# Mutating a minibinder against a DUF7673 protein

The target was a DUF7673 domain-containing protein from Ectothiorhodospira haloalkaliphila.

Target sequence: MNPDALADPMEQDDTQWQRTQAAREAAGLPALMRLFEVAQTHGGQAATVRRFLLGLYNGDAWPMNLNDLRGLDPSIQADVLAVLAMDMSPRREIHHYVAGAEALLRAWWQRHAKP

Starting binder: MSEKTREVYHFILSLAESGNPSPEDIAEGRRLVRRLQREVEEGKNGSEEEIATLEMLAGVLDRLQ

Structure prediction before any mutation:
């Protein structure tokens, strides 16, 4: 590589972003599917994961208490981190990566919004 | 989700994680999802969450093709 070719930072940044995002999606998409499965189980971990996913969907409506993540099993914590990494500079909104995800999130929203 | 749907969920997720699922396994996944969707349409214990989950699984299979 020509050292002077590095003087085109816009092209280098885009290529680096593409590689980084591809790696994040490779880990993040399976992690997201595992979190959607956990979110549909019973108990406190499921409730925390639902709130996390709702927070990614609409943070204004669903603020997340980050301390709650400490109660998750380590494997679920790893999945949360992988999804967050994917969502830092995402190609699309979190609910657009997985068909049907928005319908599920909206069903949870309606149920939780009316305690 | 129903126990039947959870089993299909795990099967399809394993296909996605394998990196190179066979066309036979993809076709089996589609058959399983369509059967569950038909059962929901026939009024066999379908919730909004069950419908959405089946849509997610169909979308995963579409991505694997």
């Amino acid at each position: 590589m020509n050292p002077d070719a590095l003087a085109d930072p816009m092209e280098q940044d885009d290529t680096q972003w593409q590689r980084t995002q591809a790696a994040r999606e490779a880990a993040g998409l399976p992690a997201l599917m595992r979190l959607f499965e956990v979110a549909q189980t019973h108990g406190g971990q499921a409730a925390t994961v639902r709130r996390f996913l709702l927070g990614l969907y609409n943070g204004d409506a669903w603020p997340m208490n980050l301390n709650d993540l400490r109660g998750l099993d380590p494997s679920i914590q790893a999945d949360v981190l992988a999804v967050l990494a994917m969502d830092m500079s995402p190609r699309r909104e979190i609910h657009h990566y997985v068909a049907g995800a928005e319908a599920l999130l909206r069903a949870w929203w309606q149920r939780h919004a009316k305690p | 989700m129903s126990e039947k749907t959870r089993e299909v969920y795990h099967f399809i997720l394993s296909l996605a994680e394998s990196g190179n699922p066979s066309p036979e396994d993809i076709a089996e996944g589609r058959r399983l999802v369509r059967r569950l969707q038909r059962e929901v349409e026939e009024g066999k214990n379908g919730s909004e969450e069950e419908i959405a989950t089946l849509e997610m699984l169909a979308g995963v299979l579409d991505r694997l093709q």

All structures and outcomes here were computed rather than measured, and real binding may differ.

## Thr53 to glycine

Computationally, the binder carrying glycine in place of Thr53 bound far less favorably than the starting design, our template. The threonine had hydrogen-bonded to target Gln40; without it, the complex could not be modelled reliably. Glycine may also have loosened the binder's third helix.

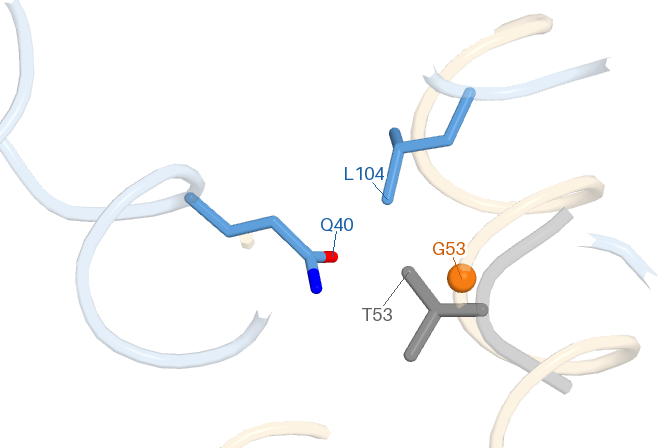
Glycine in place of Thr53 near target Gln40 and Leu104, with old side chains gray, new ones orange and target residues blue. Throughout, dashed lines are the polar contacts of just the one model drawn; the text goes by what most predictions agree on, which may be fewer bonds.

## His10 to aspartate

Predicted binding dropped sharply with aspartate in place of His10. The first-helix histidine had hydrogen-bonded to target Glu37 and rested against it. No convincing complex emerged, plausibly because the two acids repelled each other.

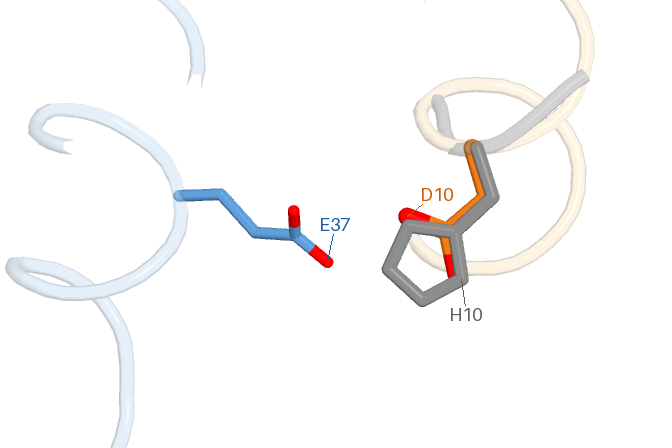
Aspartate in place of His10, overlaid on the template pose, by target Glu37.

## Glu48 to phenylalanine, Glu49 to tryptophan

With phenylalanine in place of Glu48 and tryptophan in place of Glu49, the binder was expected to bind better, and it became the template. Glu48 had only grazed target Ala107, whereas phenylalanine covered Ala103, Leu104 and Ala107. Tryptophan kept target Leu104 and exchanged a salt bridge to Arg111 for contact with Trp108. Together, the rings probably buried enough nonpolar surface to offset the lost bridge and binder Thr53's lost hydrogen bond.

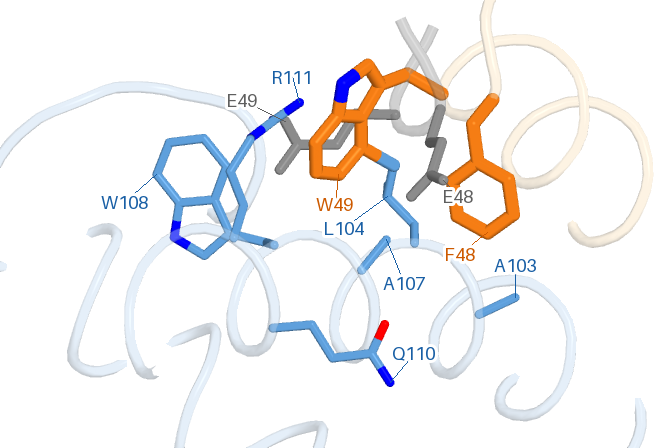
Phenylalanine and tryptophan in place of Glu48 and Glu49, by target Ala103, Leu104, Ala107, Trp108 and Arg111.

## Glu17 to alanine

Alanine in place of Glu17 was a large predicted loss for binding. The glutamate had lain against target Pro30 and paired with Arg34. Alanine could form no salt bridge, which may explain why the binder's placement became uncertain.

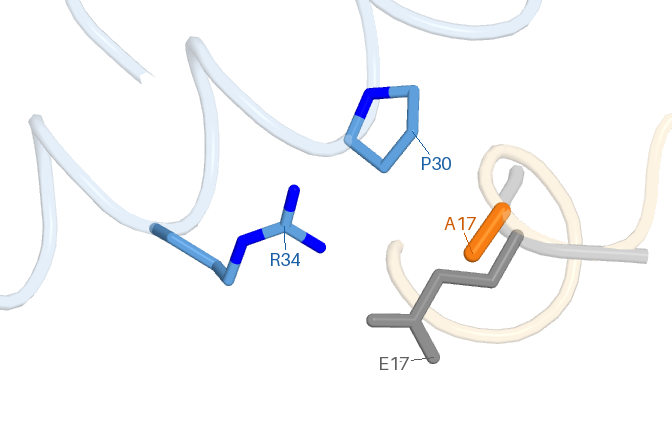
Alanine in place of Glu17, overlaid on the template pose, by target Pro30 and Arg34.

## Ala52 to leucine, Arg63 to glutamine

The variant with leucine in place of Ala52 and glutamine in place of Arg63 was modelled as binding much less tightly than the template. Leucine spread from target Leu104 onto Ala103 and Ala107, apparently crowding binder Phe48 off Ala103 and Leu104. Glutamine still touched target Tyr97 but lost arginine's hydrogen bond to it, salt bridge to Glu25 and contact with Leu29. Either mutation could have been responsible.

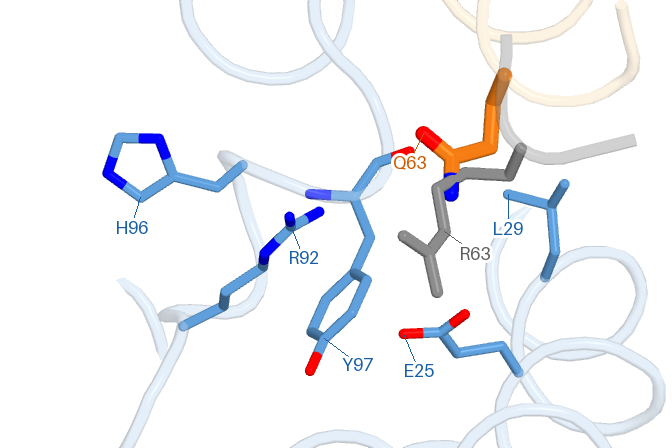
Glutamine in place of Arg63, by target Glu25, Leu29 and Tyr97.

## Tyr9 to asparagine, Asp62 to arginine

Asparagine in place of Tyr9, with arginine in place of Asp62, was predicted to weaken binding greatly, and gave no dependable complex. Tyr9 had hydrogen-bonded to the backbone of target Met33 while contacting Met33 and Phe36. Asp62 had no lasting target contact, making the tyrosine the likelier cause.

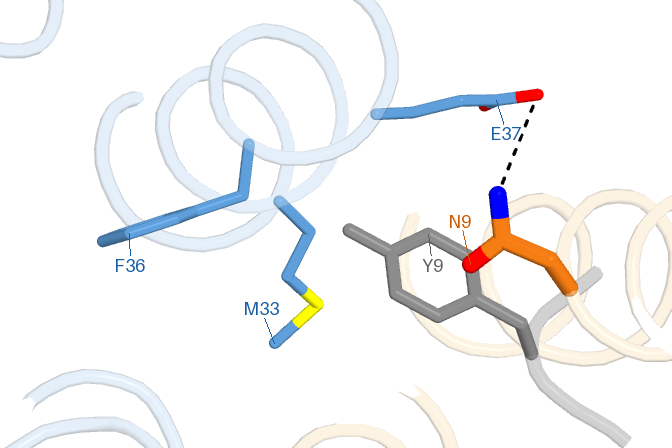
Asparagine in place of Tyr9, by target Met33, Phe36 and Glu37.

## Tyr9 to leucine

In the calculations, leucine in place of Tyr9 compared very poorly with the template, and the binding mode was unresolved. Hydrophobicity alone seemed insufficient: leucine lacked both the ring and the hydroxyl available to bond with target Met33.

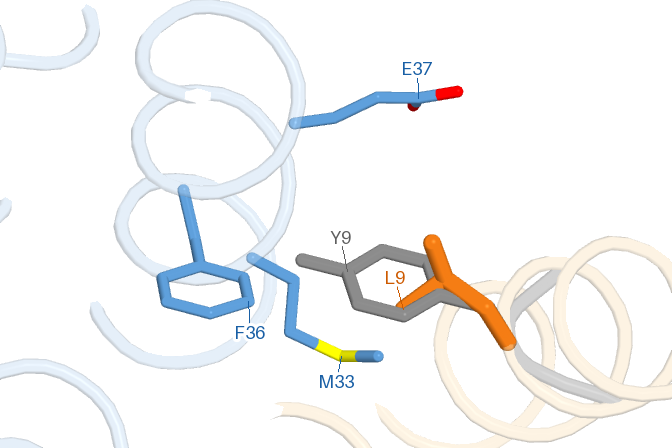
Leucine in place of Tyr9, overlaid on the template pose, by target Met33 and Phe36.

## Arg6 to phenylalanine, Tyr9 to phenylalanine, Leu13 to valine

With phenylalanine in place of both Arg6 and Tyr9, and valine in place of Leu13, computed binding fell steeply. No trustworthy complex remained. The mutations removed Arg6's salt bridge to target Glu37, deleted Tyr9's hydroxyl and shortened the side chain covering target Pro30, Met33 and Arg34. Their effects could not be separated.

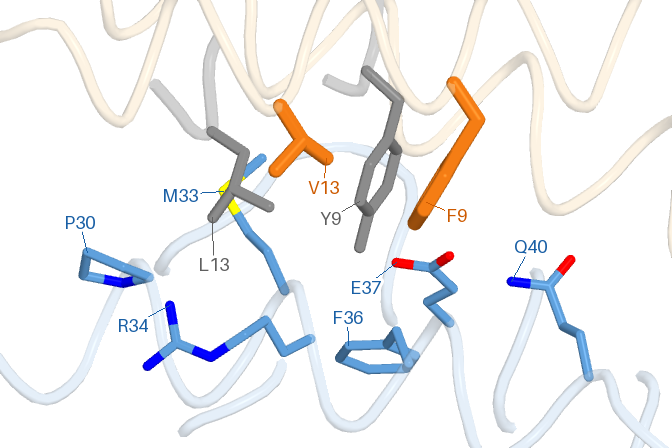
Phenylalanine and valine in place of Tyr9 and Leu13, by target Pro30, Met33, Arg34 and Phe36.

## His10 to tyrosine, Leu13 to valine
==*==
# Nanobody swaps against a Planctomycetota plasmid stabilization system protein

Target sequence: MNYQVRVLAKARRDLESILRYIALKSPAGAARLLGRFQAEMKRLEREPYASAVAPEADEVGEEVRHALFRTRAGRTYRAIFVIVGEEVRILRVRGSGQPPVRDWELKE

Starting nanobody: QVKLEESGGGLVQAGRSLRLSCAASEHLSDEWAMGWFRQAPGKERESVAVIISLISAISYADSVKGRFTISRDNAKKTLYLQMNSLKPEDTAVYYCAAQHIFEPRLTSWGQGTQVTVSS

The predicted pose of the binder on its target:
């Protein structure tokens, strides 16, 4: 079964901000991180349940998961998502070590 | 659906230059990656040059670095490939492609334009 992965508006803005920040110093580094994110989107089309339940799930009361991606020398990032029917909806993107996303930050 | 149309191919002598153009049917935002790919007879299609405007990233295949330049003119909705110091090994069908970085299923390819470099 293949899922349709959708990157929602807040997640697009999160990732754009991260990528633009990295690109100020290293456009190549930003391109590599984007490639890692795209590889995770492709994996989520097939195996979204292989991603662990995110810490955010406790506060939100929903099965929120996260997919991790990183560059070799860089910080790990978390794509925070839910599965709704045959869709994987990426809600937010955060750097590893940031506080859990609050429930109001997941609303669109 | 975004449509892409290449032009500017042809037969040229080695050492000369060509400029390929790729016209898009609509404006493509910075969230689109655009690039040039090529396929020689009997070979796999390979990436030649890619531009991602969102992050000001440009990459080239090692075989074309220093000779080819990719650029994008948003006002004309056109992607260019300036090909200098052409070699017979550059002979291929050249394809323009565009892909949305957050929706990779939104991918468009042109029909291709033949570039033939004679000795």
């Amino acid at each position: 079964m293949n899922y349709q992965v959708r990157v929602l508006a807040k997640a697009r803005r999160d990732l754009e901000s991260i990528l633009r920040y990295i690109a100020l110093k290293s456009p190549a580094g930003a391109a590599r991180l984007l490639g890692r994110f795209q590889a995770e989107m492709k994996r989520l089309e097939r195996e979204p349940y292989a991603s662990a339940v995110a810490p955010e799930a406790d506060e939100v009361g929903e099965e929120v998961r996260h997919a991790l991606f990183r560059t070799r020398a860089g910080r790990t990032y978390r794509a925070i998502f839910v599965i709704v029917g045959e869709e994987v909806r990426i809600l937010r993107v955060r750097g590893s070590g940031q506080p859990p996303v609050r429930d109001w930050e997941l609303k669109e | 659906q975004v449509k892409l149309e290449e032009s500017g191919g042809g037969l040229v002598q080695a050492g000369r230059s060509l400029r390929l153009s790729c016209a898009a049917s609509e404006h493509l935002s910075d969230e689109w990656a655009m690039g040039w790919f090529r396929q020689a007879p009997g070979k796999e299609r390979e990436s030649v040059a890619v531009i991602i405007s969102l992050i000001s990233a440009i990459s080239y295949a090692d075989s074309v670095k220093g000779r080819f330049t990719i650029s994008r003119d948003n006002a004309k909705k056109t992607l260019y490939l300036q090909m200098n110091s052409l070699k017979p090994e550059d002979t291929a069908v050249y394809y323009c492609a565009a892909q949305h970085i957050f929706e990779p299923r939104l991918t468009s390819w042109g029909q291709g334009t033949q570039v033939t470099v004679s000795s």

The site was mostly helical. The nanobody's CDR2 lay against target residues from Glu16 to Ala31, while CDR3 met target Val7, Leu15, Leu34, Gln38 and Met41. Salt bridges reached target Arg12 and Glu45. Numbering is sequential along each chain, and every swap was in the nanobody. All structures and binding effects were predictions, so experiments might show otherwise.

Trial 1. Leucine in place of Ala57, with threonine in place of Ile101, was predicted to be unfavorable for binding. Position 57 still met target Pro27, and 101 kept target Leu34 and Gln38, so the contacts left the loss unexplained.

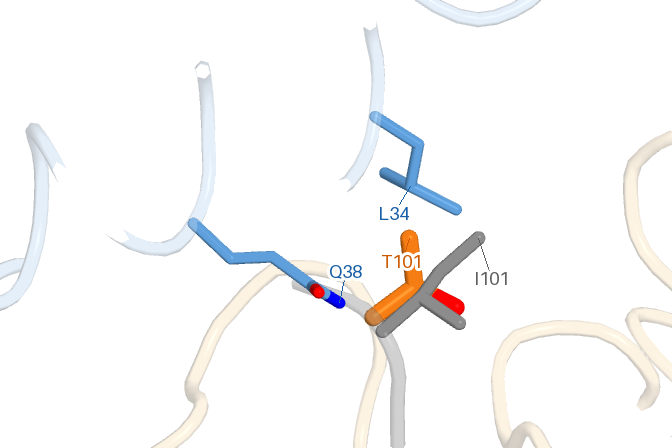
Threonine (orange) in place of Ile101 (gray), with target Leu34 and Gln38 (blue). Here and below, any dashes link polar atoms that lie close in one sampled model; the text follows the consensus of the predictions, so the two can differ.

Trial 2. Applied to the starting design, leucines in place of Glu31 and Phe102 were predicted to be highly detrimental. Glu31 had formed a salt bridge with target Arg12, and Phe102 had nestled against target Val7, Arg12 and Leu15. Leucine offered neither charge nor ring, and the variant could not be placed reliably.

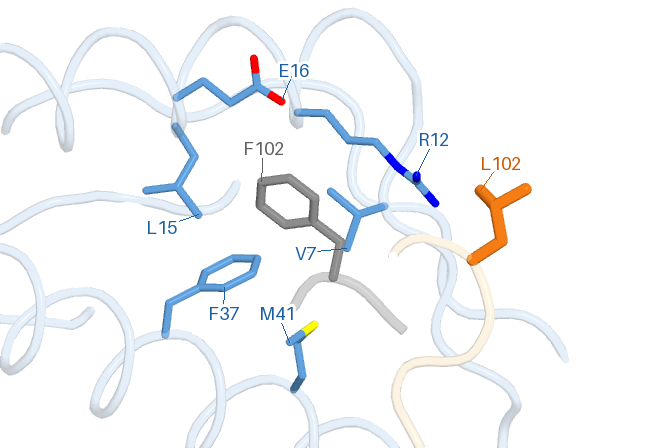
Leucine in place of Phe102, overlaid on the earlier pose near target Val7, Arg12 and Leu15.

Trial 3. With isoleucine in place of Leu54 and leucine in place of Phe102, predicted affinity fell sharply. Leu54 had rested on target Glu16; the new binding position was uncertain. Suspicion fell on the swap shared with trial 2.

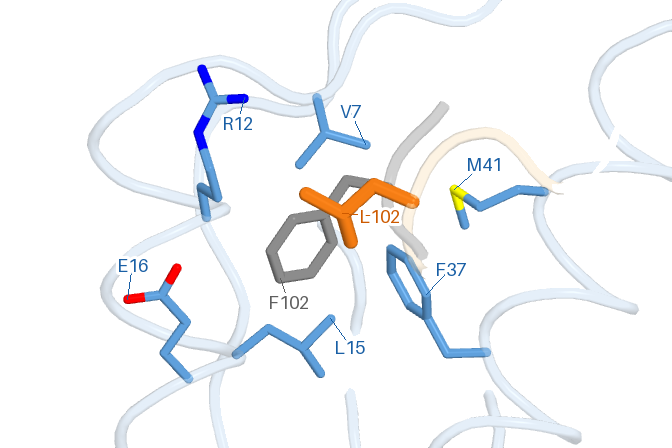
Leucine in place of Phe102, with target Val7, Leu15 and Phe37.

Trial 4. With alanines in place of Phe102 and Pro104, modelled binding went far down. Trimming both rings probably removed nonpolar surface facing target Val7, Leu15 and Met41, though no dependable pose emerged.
==*==
What is expected = Report the number of lines in the listing that contain the word "sequence". No other words are permitted.

Answer for the task = 2